Background: Smoking prevalence and mortality is 5 times higher for the chronically homeless versus general population. Unfortunately, traditional smoking cessation treatment does not optimally engage this population. In a preliminary study, smokers experiencing chronic homelessness suggested providers avoid giving advice to quit and instead use a more compassionate, nonjudgmental style to discuss a broader menu of patient-driven options, including safer nicotine use. Most had negative perceptions of smoking cessation medications; however, 76% expressed interest in a switchover to electronic nicotine delivery systems (ENDS). Methods: Using a community-based participatory research approach, we codeveloped harm-reduction treatment for smoking (HaRT-S) together with people with lived experience of chronic homelessness and smoking and a community-based agency that serves them. In HaRT-S, interventionists embody a compassionate, advocacy-oriented "heart-set" and deliver manualized components: a) participant-led tracking of smoking-related outcomes, b) elicitation of harm-reduction goals and progress made toward them, c) discussion of relative risks of nicotine delivery systems, and d) distribution and instructions on use of safer nicotine products. We then conducted a single-arm, 14-week pilot of HaRT-S (N = 44). Results: Participants rated procedures "totally acceptable/effective," which was reflected in 26% overrecruitment within a 4-month period and 70% retention at the 14-week follow-up. For each week in the study, participants experienced an 18% increase in odds of reporting 7-day, biochemically verified, point-prevalence abstinence. All participants reporting abstinence used ENDS. Participants evinced reductions in cigarette dependence (-45%), frequency (-29%), and intensity (-78%; ps < .05). Participants who used ENDS experienced an additional 44% reduction in smoking intensity and a 1.2-point reduction in dependence compared to participants who did not. Conclusions: Harm-reduction counseling plus ENDS shows promise for smokers experiencing chronic homelessness. Randomized controlled trials are needed to establish the efficacy of this approach in decreasing smoking-related harm and improving health-related quality of life for this marginalized and disproportionately affected population.

Randomized controlled trial of harm reduction treatment for alcohol (HaRT-A) for people experiencing homelessness and alcohol use disorder.
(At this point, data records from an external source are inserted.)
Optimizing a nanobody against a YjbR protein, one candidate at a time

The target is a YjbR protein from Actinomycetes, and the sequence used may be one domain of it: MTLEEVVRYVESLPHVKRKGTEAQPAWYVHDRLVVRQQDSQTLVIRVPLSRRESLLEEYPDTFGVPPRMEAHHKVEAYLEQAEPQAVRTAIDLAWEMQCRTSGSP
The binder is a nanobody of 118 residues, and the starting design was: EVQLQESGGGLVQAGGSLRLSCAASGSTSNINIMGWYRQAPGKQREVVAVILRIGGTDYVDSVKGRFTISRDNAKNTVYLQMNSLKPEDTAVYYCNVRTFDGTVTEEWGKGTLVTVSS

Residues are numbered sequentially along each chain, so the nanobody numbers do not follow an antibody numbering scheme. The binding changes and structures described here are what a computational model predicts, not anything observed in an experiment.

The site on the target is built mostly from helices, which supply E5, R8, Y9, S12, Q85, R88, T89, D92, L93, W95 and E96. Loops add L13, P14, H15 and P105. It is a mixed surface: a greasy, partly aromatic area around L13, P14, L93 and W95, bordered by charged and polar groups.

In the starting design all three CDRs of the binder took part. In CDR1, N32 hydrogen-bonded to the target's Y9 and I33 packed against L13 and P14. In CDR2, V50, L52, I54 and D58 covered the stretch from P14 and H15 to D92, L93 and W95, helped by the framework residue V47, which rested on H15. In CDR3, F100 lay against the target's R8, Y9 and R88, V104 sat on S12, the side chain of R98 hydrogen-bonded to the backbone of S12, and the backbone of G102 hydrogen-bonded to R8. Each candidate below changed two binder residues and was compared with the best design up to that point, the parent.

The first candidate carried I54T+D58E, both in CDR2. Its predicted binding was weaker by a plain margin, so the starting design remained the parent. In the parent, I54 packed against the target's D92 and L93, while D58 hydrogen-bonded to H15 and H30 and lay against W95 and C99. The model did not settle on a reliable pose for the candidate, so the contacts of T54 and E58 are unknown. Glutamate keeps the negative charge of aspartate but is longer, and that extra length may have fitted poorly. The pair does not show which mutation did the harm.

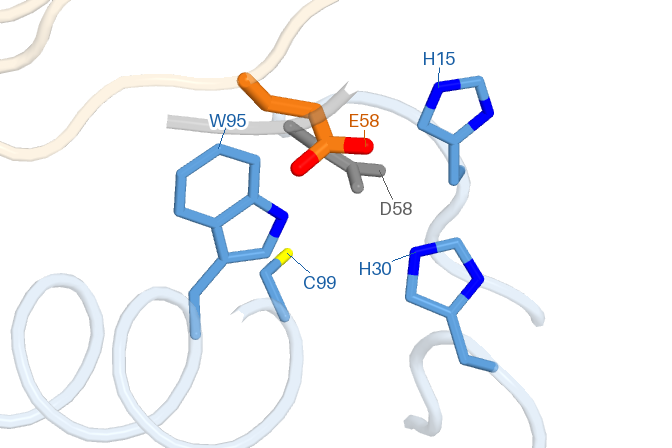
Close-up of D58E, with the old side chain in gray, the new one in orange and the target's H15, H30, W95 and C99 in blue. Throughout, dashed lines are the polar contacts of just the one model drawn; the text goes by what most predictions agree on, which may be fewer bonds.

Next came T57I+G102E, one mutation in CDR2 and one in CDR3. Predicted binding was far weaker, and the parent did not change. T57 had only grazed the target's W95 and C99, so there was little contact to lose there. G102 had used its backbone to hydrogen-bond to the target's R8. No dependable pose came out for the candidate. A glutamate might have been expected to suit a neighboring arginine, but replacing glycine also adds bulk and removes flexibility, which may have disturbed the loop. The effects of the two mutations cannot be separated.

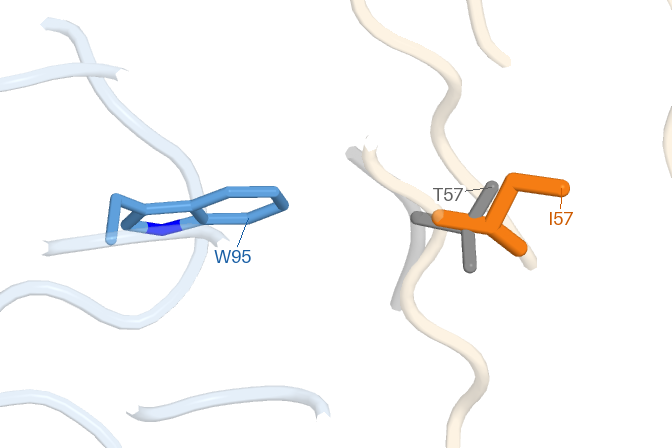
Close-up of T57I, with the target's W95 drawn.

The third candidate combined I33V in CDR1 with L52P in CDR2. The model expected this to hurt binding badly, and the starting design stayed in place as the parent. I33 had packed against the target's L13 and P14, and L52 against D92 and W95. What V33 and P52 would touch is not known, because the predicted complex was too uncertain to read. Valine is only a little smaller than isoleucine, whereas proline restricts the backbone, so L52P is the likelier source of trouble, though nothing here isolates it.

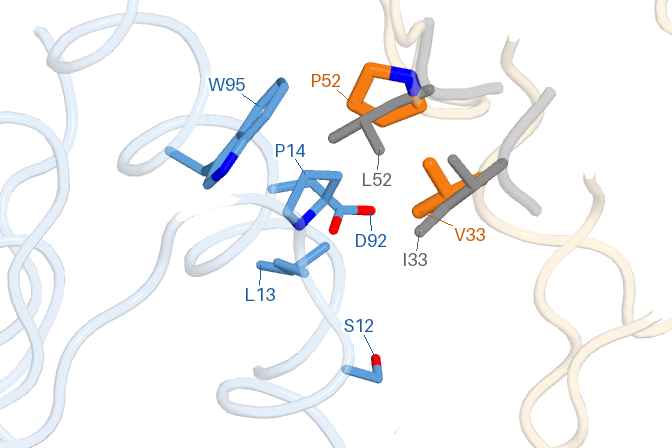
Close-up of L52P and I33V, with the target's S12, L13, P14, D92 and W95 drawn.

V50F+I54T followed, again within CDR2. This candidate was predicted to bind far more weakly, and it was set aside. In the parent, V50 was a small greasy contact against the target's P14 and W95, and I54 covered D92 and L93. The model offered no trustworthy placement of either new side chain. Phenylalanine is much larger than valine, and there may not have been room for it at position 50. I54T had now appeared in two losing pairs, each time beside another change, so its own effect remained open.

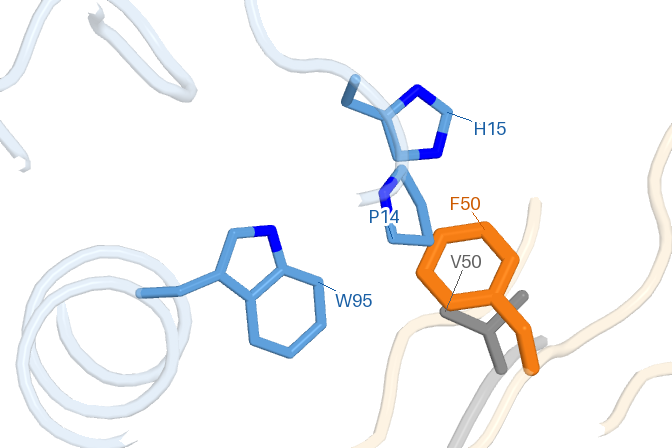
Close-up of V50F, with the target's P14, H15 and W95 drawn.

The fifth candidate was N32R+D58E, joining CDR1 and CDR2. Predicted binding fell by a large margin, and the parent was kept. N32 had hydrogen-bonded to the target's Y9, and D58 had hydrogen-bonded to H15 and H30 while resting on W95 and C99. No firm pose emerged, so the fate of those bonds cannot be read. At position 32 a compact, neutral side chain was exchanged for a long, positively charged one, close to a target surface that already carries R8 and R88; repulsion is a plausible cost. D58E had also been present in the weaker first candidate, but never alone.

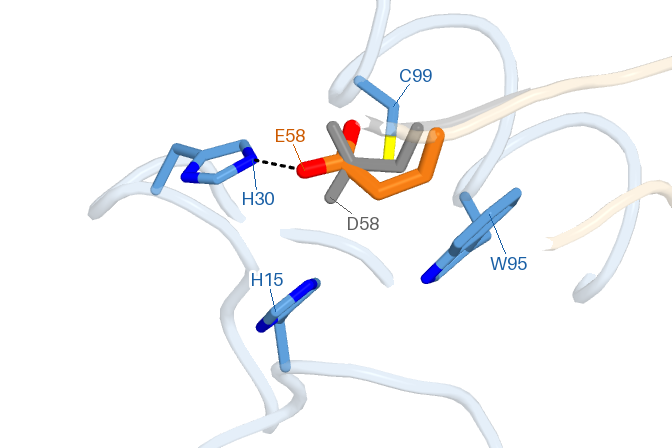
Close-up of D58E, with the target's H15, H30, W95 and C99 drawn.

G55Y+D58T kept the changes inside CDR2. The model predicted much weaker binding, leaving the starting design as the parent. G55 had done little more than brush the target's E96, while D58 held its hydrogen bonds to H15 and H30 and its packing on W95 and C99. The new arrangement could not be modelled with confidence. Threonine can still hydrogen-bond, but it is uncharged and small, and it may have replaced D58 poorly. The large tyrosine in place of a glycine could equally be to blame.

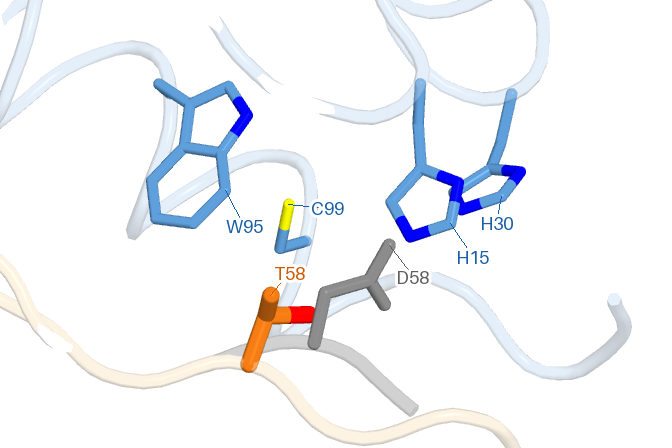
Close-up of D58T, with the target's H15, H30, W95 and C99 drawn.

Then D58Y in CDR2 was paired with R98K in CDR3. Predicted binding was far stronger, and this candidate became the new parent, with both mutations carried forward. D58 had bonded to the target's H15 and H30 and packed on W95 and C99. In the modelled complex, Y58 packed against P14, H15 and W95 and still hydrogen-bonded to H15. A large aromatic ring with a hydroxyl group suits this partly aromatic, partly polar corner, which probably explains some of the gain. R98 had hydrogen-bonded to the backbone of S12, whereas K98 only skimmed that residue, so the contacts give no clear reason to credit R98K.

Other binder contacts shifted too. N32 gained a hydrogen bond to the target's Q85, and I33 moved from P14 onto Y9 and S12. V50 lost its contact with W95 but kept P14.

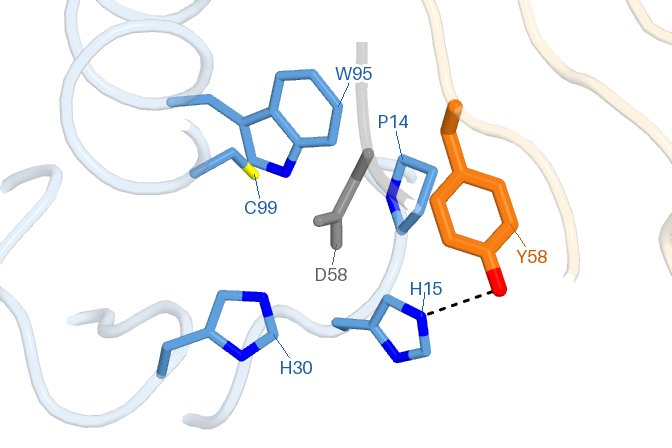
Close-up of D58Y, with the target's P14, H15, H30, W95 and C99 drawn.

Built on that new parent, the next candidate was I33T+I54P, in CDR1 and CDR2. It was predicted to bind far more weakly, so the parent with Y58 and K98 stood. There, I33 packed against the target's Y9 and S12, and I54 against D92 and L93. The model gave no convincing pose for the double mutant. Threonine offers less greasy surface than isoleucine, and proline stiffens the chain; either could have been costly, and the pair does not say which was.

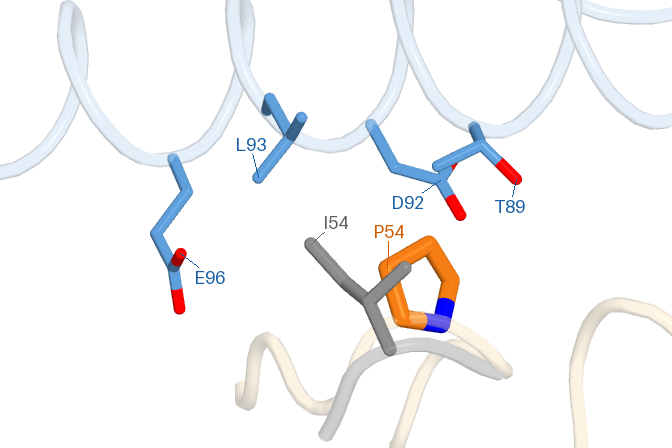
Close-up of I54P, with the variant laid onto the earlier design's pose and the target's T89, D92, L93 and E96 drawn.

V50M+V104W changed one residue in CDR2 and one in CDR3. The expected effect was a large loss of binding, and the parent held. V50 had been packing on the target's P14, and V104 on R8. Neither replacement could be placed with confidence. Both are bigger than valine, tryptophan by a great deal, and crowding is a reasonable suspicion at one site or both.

BACKGROUND: People experiencing homelessness are disproportionately affected by alcohol use disorder (AUD). Abstinence-based treatment, however, does not optimally engage or treat this population. Thus, harm reduction treatment for alcohol (HaRT-A) was developed together with people with lived experience of homelessness and AUD and community-based agencies that serve them. HaRT-A is a compassionate and pragmatic approach that aims to help people reduce alcohol-related harm and improve quality of life (QoL) without requiring abstinence or use reduction. A three-month, two-arm randomized controlled trial was conducted to test the initial efficacy of HaRT-A compared to a services-as-usual control condition. METHODS: People experiencing homelessness and AUD (N = 168; 24% women) were recruited in community-based clinical and social services settings. Self-reported alcohol use, alcohol-related harm, motivation, and QoL as well as urinary ethyl glucuronide were assessed over a 3-month follow-up. Participants were randomized to receive HaRT-A or services as usual. Over four sessions, HaRT-A interventionists delivered three components: a) collaborative tracking of participant-preferred alcohol metrics, b) elicitation of harm-reduction and QoL goals, and c) discussion of safer-drinking strategies. RESULTS: Compared to control participants, HaRT-A participants reported significantly greater increases in confidence to engage in harm reduction and decreases in peak alcohol use, alcohol-related harm, AUD symptoms, and positive urinary ethyl glucuronide tests (ps < .05). Findings were inconclusive regarding group differences on QoL (ps > .12). CONCLUSION: A low-barrier, low-intensity, patient-driven, harm-reduction approach has at least short-term efficacy in improving AUD outcomes in this population. Future studies are needed to establish its longer-term efficacy.